Place the dividend in the right half of the remainder register.
We subtract the divisor register from the left half of the remainder.
If the result is >= 0, then we know that the divisor fit into the
dividend and we set the rightmost bit of the remainder to 1.
If the result is < 0, then we have to restore the previous value of the
remainder register by adding the divisor register to it (undo the subtract).
We keep doing this for 32 repetitions.
We finally have the quotient in the right half of the remainder register
and the remainder in the left half.
see Figure 4.42: Division example using third algorithm in Figure 4.40
So the right half of the remainder is initialized to the dividend and the
left half is the sign extension of the dividend.
Step 0 also left shifts the remainder register by 1.
Steps 1 and 2 find that after subtracting the divisor from the left half
of the remainder register, the result is negative.
So the old value is restored and left shifted by 1.
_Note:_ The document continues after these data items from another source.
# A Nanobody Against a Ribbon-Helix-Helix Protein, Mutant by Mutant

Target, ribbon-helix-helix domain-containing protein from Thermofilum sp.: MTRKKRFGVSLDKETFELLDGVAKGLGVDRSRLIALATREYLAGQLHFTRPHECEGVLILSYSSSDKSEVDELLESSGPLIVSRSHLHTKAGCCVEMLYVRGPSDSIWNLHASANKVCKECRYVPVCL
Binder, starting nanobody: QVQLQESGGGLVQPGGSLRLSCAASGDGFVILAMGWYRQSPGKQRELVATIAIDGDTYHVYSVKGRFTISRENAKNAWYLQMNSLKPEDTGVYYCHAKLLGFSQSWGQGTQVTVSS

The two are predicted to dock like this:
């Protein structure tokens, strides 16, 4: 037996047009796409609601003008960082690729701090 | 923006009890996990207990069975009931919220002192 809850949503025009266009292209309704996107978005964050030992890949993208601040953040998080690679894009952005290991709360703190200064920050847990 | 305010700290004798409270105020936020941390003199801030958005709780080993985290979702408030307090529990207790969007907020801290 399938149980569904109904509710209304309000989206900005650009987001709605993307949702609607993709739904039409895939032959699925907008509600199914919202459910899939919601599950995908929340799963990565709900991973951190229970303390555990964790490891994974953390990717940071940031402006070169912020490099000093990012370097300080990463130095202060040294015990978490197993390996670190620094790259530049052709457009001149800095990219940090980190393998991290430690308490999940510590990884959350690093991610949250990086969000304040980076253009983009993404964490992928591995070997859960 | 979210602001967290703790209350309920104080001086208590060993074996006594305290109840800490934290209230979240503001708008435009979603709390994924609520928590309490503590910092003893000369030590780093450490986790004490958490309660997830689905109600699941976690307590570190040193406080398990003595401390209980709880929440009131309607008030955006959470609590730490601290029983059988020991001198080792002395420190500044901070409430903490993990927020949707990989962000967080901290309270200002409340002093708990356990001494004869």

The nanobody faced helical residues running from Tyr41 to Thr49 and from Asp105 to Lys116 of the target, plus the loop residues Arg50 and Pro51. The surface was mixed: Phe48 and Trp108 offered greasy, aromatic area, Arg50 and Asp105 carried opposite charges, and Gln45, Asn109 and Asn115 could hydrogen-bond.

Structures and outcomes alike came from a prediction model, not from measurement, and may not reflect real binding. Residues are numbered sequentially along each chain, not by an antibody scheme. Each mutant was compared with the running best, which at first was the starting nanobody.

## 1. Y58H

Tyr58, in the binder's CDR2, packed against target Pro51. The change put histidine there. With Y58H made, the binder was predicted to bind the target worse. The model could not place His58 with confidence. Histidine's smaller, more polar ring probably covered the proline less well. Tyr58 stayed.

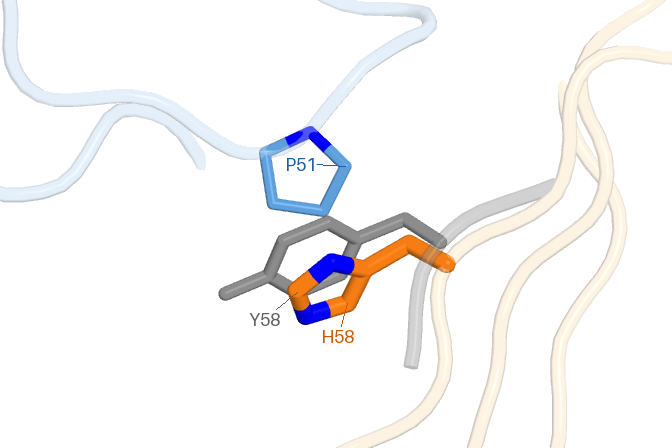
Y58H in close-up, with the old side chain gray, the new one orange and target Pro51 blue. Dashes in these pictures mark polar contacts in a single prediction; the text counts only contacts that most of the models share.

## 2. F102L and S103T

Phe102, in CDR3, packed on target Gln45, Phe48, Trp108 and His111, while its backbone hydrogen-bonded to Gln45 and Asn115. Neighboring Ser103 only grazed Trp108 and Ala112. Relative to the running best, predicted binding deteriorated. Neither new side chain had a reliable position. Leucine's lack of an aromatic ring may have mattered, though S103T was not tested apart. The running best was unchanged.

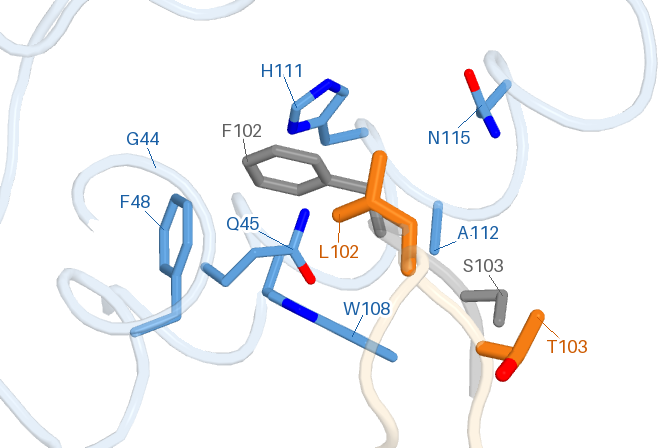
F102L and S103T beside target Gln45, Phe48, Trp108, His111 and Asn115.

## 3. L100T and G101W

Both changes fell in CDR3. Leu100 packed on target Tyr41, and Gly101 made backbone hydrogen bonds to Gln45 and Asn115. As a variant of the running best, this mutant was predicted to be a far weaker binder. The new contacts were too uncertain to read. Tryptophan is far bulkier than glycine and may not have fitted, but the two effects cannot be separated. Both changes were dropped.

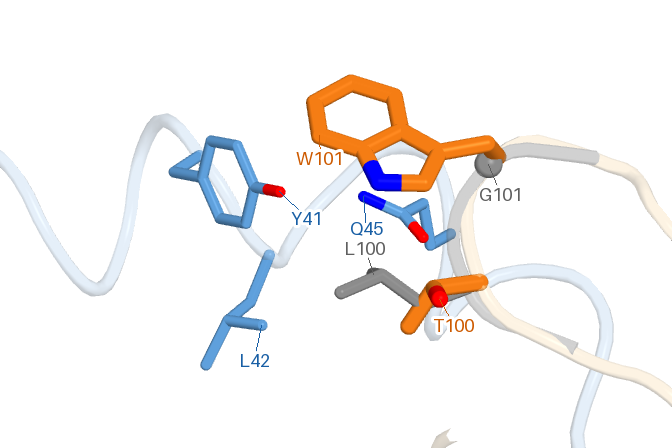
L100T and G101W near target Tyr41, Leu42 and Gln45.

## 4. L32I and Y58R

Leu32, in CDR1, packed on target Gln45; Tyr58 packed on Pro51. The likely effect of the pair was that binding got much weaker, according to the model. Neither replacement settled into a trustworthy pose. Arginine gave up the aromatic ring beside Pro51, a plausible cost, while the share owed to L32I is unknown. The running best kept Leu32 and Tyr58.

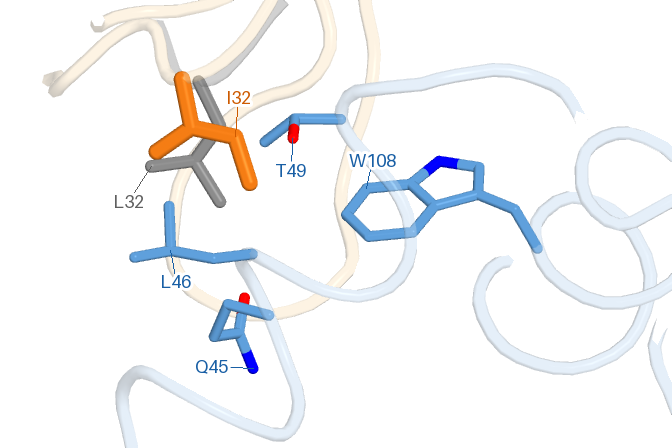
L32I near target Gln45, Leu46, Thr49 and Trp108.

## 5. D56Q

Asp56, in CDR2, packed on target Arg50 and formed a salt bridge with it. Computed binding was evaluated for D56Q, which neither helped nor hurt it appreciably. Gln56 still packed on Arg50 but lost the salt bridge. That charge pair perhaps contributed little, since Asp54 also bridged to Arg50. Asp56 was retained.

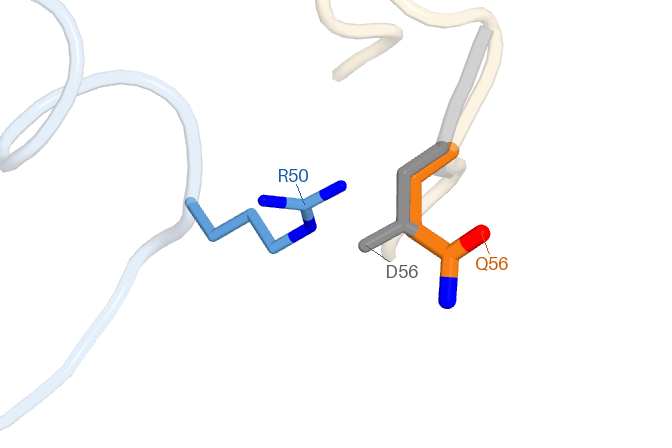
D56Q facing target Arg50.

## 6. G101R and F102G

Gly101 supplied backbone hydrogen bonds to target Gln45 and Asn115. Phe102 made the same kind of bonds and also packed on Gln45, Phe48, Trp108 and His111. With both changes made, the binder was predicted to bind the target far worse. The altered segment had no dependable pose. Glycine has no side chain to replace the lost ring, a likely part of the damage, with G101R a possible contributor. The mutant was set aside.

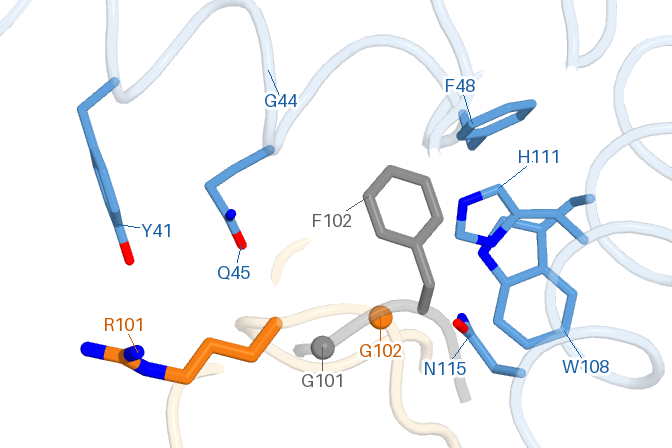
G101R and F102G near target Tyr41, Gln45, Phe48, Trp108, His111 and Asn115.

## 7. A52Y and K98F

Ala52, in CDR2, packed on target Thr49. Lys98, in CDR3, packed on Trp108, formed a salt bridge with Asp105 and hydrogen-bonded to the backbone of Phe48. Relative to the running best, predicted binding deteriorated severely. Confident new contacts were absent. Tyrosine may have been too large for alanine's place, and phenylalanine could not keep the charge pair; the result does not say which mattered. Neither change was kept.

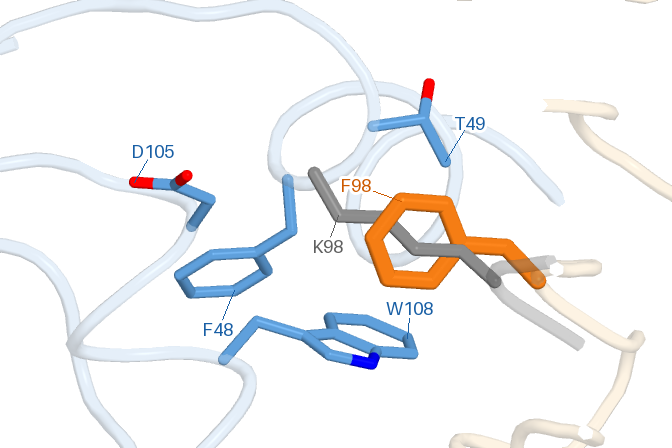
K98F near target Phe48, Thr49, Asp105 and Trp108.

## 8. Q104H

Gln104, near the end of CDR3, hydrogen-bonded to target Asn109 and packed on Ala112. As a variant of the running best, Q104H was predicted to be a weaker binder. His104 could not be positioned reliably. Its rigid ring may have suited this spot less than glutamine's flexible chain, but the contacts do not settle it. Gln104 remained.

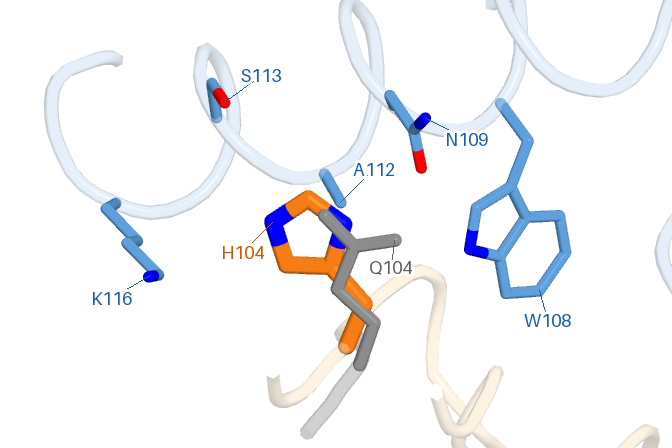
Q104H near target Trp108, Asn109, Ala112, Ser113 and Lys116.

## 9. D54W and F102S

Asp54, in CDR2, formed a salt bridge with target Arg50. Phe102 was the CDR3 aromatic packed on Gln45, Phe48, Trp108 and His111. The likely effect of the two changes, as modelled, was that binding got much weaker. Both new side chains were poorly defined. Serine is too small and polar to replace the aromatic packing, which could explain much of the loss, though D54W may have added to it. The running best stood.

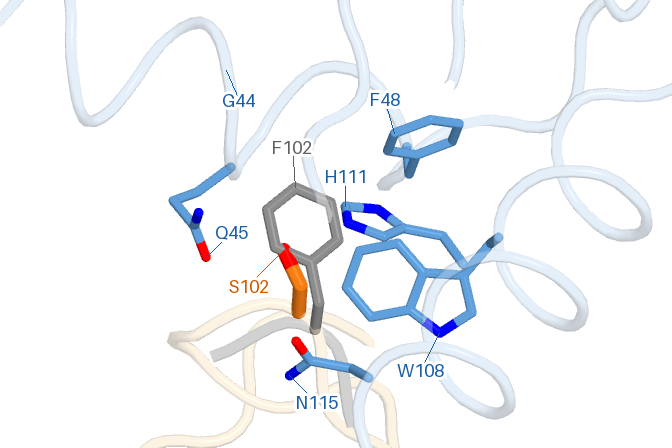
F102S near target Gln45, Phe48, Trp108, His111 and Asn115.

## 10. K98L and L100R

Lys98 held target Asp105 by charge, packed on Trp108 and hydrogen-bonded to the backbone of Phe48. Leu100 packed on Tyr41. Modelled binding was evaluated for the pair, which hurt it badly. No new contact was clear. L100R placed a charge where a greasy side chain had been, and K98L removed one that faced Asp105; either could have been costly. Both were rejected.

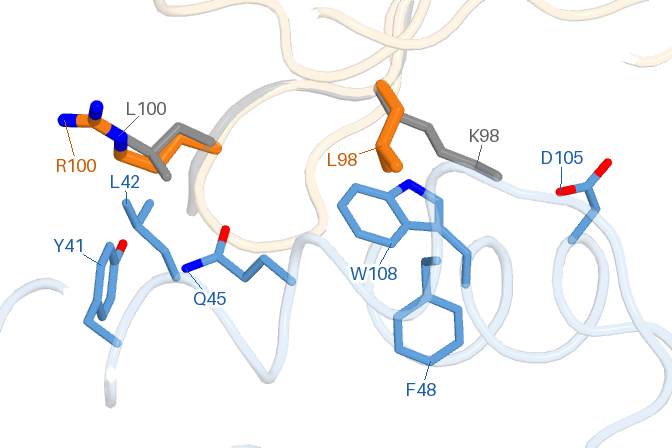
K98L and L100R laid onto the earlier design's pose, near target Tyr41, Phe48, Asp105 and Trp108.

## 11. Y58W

Steps 3 and 4 find that after subtracting the divisor from the left half
of the remainder register, the result is positive.
So the value in the left half does not get restored and the whole register
value is left shifted.
Finally we right shift the left half of the remainder register by 1 to
get rid of the effect of that final left shift.
see General Forms of a MIPS Integer Multiply or Divide Instruction
Only 2 source registers are explicitly given.
The destination of the integer multiply and divide are implicit hi
and lo registers.
These pair of registers hold the 64-bit product for the multiply.
The high portion can be inspected to see if there is an overflow
(nonzero bit for nonnegative right half or zero bit for negative right half).
For the divide, the lo portion contains the quotient and the hi
portion contains the remainder.
The last two instructions show how we can move the values from these special
registers to conventional registers.
The likely reason that special registers (hi and lo) are used
is due to multiply and divide instructions requiring several cycles to execute.
see Fallacies
-
Fallacy: Floating-point addition is associative; that is,
x+(y+z) = (x+y)+z.
The problem is that floating-point numbers are represented with limited
precision.
For instance, if the result has the most significant bit set a far distance
from the least significant bit, then the least significant bit will often
be truncated away.
This can happen when x is a very large magnitude negative number,
y is a very large magnitude positive number, and z is a
small number.
Thus, the results can differ depending on the order that the operations
applied, which can inhibit many compiler optimizations.
This is less of a problem with integer operations, except for the possibility
of introducing overflow.
-
Fallacy: Only theoretical mathematicians care about floating-point
accuracy.
Remember the Pentium where errors on floating-point divides could occur on
the 4th to 15th decimal digits to the right of the decimal point.
This error cost Intel an estimated $300 million in recalled chips.